##### Given data #####

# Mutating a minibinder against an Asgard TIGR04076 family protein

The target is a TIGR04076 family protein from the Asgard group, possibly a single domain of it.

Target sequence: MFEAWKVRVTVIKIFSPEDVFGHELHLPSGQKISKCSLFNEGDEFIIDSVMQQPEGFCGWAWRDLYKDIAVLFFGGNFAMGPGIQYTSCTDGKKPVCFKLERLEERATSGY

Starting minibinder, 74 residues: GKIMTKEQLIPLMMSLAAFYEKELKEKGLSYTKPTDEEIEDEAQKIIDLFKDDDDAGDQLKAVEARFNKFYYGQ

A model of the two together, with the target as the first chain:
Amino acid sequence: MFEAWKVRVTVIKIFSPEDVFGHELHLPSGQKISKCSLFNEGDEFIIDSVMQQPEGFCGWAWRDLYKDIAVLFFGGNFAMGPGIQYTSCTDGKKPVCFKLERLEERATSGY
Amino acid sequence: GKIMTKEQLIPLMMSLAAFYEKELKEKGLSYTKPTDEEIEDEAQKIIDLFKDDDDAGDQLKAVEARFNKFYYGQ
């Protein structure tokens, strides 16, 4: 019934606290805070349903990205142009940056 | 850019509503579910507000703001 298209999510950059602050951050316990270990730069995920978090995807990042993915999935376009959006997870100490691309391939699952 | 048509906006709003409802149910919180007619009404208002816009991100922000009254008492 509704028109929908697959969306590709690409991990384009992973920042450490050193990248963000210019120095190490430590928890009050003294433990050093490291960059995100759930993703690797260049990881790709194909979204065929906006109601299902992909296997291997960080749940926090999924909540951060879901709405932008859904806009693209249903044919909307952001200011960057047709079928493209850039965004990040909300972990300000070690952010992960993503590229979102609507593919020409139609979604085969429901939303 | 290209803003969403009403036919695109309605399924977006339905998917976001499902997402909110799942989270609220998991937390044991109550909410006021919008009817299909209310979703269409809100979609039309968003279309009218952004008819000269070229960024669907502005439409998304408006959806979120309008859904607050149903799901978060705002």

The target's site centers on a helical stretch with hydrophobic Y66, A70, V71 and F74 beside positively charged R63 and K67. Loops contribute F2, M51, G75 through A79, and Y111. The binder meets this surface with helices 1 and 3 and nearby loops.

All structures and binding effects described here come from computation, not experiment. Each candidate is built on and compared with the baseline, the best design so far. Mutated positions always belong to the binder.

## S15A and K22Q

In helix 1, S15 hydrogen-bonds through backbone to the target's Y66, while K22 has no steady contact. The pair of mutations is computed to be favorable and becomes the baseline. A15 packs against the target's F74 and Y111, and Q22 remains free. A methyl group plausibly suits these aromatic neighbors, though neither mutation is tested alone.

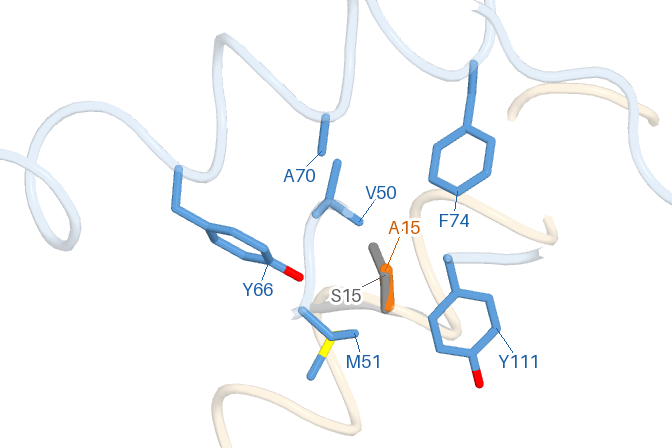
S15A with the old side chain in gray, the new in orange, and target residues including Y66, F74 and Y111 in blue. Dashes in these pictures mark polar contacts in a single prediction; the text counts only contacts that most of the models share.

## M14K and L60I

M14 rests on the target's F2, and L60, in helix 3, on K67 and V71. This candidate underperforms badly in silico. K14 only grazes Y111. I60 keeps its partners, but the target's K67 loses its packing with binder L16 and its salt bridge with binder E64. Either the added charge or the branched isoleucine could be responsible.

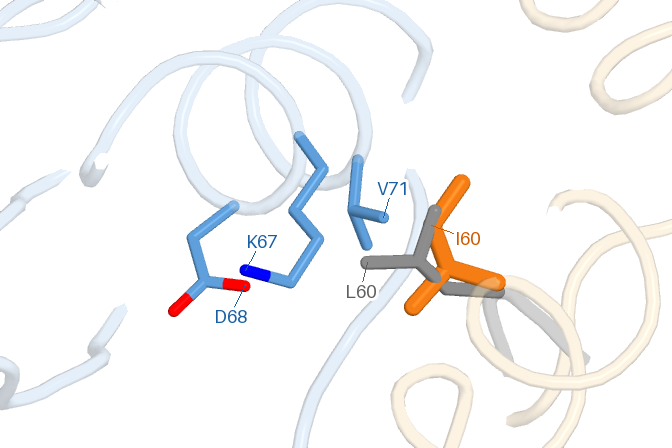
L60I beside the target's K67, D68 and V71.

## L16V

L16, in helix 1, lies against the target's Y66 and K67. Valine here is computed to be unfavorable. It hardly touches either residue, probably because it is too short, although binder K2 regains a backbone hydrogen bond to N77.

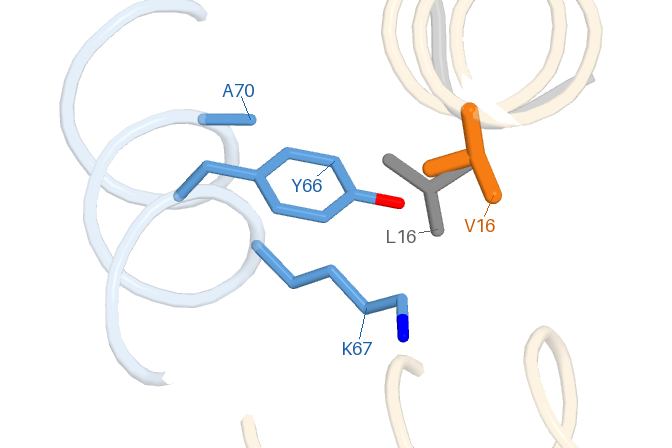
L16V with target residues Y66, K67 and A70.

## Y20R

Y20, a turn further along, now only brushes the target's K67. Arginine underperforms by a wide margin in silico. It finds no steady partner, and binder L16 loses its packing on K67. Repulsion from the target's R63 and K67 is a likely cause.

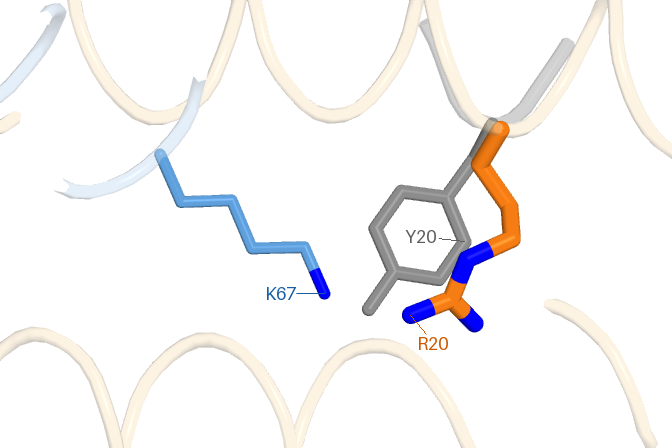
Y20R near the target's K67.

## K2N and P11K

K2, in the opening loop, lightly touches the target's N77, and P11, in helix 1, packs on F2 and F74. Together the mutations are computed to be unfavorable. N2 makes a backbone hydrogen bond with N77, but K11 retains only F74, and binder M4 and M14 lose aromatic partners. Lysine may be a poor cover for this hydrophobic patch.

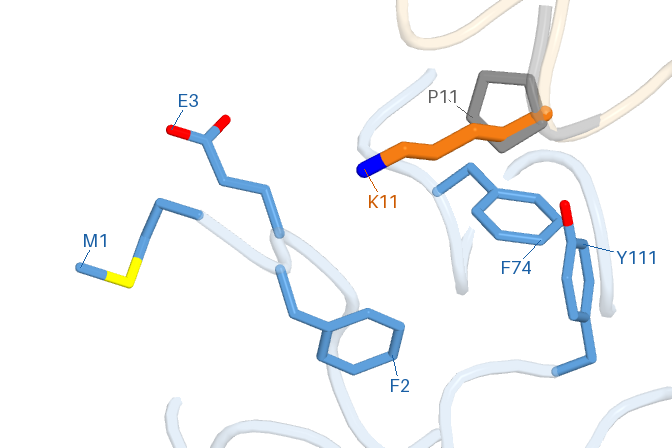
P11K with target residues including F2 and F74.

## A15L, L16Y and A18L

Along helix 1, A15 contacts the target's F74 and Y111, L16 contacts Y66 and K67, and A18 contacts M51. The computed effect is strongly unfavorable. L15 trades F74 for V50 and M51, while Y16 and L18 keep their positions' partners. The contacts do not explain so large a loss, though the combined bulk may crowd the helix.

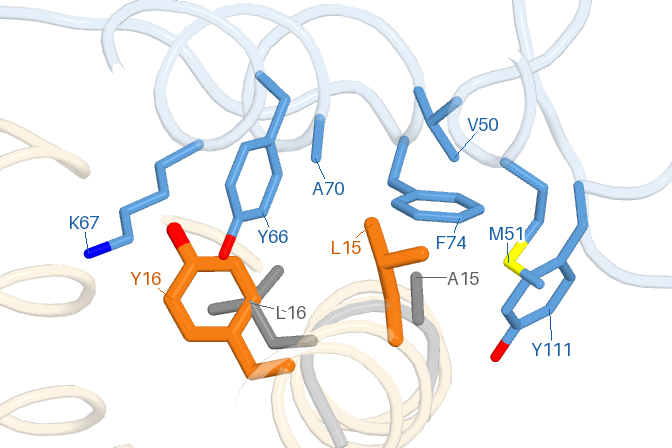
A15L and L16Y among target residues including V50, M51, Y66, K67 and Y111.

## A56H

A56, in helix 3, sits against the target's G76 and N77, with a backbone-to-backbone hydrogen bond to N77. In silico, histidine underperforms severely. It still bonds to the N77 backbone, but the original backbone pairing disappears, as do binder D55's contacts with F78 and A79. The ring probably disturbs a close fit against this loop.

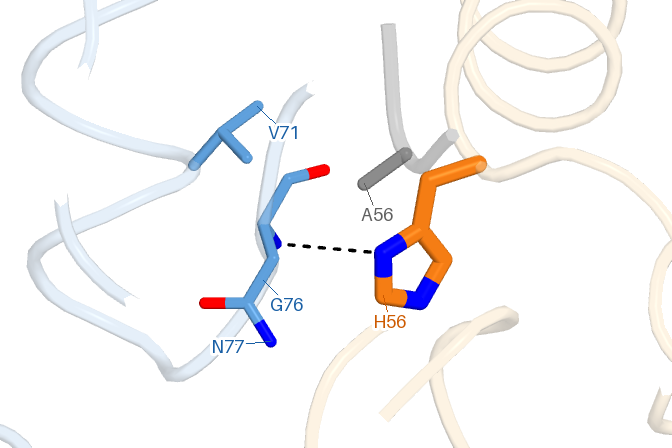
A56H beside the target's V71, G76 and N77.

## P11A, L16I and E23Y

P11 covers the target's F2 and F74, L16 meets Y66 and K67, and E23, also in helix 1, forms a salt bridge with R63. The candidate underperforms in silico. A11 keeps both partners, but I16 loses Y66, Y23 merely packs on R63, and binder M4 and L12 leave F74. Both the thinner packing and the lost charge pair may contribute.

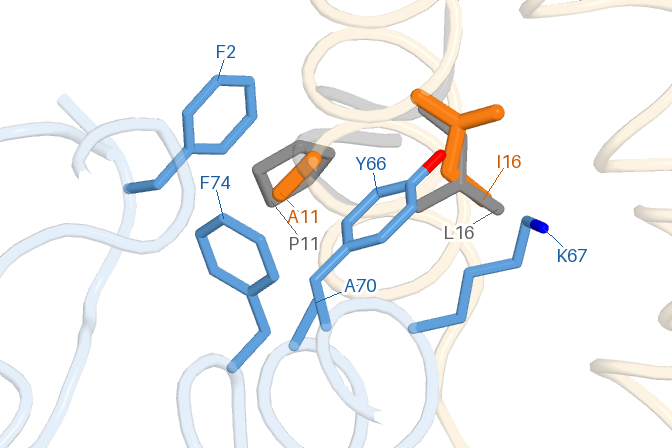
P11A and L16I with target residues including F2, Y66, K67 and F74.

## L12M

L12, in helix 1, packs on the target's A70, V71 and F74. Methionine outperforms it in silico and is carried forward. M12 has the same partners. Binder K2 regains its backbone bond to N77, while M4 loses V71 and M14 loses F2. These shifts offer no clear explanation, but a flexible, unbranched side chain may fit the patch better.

#####

§ **What you should do**
Reproduce exactly the lines from the beginning of the entries above up to and including the line that contains "A model of the".

§ **Solution to the problem**
# Mutating a minibinder against an Asgard TIGR04076 family protein

The target is a TIGR04076 family protein from the Asgard group, possibly a single domain of it.

Target sequence: MFEAWKVRVTVIKIFSPEDVFGHELHLPSGQKISKCSLFNEGDEFIIDSVMQQPEGFCGWAWRDLYKDIAVLFFGGNFAMGPGIQYTSCTDGKKPVCFKLERLEERATSGY

Starting minibinder, 74 residues: GKIMTKEQLIPLMMSLAAFYEKELKEKGLSYTKPTDEEIEDEAQKIIDLFKDDDDAGDQLKAVEARFNKFYYGQ

A model of the two together, with the target as the first chain:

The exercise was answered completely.